::: Provided entries

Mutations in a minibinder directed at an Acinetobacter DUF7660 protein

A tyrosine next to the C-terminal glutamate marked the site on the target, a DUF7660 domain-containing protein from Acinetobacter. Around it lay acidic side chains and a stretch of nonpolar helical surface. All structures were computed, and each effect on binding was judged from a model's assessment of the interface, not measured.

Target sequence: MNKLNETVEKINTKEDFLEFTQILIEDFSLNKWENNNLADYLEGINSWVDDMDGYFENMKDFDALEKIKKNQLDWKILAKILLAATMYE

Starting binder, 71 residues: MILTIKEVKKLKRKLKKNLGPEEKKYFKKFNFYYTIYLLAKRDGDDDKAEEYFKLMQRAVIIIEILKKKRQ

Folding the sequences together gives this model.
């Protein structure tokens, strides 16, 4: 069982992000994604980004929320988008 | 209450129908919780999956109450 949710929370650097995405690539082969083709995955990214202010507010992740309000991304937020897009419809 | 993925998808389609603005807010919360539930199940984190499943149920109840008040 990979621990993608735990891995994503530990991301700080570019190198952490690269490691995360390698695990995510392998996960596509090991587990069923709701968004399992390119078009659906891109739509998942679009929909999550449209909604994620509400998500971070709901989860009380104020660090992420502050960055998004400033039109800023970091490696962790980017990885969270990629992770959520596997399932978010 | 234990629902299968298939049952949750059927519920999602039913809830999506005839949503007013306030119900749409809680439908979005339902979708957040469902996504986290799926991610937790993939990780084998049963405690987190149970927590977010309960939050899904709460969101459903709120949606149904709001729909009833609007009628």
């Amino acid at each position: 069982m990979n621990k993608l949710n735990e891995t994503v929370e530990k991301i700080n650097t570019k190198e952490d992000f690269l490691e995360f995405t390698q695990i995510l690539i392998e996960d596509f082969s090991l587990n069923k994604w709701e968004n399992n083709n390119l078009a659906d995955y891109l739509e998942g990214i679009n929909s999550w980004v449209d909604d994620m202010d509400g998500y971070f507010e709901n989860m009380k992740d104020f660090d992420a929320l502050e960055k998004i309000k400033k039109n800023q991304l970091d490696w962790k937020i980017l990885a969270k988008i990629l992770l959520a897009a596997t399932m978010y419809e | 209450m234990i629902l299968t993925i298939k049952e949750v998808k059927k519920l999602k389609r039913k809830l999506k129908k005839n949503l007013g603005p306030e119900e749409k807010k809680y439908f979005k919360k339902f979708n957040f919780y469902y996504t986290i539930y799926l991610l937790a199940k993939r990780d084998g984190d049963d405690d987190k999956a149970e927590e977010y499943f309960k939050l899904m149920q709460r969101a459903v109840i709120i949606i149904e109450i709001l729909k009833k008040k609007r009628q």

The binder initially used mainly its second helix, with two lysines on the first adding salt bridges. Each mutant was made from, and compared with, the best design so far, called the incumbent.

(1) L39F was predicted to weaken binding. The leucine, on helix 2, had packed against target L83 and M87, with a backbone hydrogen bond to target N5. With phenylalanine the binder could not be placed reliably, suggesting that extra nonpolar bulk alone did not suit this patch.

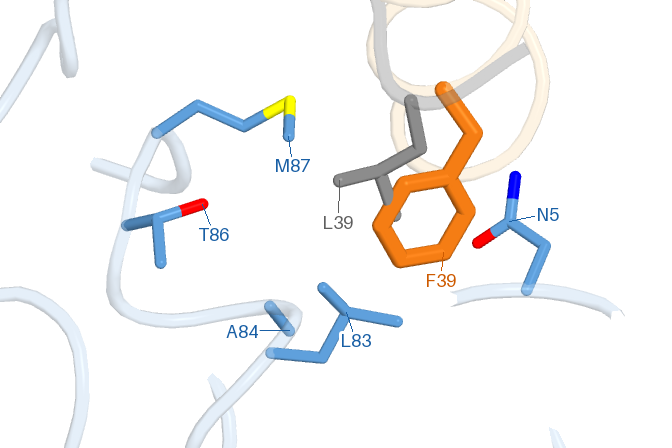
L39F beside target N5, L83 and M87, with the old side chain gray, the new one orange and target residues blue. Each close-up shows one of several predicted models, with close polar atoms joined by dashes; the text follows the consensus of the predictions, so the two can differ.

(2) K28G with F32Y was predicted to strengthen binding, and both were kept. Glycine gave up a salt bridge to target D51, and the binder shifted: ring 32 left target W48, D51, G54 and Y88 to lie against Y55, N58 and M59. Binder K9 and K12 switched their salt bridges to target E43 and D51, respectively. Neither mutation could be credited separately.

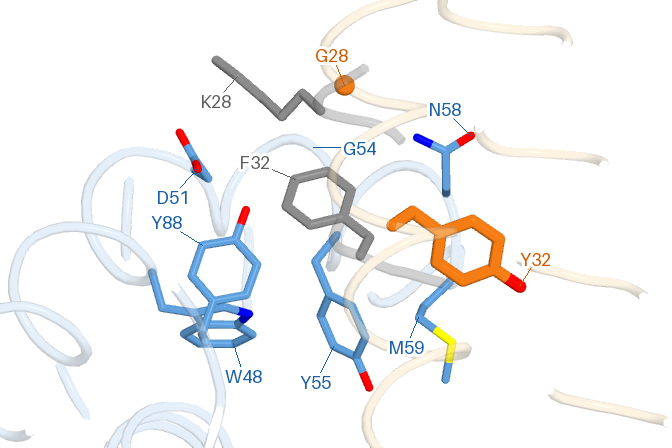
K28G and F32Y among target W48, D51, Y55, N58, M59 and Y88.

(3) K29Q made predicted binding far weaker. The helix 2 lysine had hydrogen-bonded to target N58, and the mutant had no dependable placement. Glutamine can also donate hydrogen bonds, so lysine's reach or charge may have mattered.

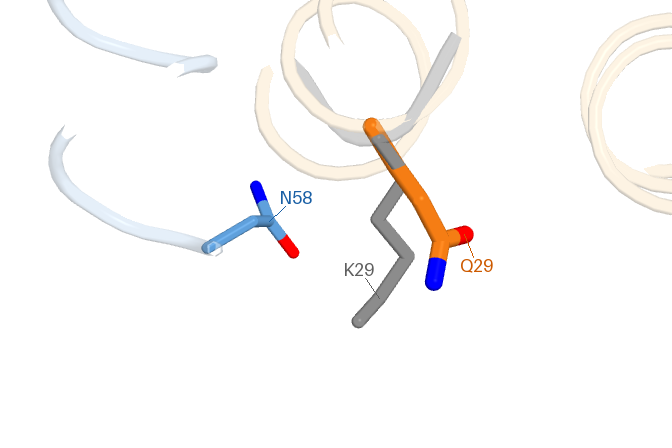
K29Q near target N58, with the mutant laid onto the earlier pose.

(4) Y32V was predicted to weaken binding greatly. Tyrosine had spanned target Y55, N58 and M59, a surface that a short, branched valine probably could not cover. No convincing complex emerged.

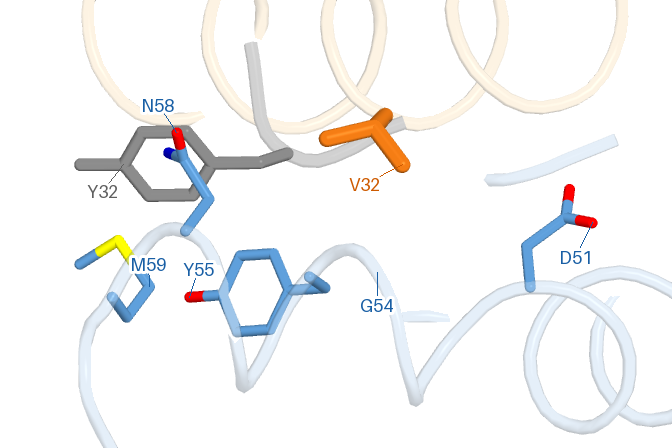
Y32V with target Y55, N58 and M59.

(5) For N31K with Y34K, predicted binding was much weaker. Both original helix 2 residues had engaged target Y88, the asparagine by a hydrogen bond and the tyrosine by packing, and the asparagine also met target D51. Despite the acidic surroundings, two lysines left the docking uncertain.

::::::

Task details » The answer must be every line from the entries above that holds the string "surface".

Task answer »
A tyrosine next to the C-terminal glutamate marked the site on the target, a DUF7660 domain-containing protein from Acinetobacter. Around it lay acidic side chains and a stretch of nonpolar helical surface. All structures were computed, and each effect on binding was judged from a model's assessment of the interface, not measured.
(4) Y32V was predicted to weaken binding greatly. Tyrosine had spanned target Y55, N58 and M59, a surface that a short, branched valine probably could not cover. No convincing complex emerged.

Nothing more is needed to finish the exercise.